> **What is expected**
Print nothing except the lines of the listing below from the line with "in the text." to the line with "## The heavy chain along the helix", each exactly as written, both ends included.

> **Available records**
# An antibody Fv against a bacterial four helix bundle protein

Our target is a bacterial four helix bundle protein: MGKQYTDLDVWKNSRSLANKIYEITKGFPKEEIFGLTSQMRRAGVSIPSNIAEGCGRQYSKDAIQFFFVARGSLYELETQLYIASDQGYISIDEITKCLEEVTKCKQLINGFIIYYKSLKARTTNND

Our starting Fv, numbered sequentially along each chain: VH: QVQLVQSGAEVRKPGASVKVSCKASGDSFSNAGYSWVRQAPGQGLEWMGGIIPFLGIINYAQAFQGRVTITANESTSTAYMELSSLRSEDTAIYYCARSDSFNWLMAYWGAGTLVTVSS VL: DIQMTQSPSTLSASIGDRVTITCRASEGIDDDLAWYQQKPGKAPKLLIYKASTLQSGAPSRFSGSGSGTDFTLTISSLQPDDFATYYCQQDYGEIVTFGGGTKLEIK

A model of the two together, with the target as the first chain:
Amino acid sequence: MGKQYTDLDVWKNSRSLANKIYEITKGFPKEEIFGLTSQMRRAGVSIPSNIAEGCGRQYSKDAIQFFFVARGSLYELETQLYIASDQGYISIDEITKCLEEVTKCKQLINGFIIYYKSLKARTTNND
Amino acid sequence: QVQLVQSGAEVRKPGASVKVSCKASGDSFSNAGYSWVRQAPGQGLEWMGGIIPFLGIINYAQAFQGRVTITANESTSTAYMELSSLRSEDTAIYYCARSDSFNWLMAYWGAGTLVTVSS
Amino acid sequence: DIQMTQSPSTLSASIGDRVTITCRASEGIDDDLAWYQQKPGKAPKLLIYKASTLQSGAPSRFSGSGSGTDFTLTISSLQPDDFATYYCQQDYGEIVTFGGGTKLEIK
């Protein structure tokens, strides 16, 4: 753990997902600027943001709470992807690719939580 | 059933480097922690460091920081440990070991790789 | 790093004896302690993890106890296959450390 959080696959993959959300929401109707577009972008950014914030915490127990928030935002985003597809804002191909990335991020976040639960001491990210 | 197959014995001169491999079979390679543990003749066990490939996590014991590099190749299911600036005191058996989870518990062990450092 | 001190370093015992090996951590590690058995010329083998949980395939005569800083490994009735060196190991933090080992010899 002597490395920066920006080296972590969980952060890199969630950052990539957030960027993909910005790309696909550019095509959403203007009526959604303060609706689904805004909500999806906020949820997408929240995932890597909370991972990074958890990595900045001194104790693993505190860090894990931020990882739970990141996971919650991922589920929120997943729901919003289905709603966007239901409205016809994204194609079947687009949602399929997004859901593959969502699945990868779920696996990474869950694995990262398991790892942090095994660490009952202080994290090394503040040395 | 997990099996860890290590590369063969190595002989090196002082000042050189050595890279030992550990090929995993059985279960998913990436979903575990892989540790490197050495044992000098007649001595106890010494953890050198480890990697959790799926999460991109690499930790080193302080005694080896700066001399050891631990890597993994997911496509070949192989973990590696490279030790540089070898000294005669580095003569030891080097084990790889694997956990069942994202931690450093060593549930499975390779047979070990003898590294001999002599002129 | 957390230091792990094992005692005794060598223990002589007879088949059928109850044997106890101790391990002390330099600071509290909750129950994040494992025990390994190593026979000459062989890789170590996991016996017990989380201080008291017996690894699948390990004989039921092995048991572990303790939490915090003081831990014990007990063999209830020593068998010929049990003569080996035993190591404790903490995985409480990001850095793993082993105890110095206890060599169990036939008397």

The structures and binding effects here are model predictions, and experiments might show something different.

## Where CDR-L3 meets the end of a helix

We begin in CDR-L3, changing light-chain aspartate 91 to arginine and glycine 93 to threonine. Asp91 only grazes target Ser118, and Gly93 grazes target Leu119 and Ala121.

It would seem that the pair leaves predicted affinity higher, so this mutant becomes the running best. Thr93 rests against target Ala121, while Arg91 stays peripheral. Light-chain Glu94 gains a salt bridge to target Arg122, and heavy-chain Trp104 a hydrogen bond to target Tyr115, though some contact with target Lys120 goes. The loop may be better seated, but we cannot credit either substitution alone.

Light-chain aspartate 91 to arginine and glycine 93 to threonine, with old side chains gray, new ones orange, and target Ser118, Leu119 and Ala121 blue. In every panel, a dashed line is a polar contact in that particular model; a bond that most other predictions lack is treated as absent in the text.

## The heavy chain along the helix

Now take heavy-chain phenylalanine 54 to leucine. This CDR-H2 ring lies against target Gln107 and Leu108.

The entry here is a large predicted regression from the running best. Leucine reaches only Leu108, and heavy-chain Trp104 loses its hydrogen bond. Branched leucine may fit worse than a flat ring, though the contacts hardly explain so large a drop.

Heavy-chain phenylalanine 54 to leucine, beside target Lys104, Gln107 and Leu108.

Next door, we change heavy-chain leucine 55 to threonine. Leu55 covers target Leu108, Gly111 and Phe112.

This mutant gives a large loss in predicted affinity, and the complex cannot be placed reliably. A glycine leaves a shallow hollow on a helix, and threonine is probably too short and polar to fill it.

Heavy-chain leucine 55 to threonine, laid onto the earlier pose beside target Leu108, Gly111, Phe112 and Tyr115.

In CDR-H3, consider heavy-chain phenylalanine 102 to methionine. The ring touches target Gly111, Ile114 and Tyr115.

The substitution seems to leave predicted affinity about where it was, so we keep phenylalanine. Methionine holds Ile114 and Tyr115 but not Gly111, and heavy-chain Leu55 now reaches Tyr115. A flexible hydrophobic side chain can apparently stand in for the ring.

> **Result of this task**
Light-chain aspartate 91 to arginine and glycine 93 to threonine, with old side chains gray, new ones orange, and target Ser118, Leu119 and Ala121 blue. In every panel, a dashed line is a polar contact in that particular model; a bond that most other predictions lack is treated as absent in the text.

## The heavy chain along the helix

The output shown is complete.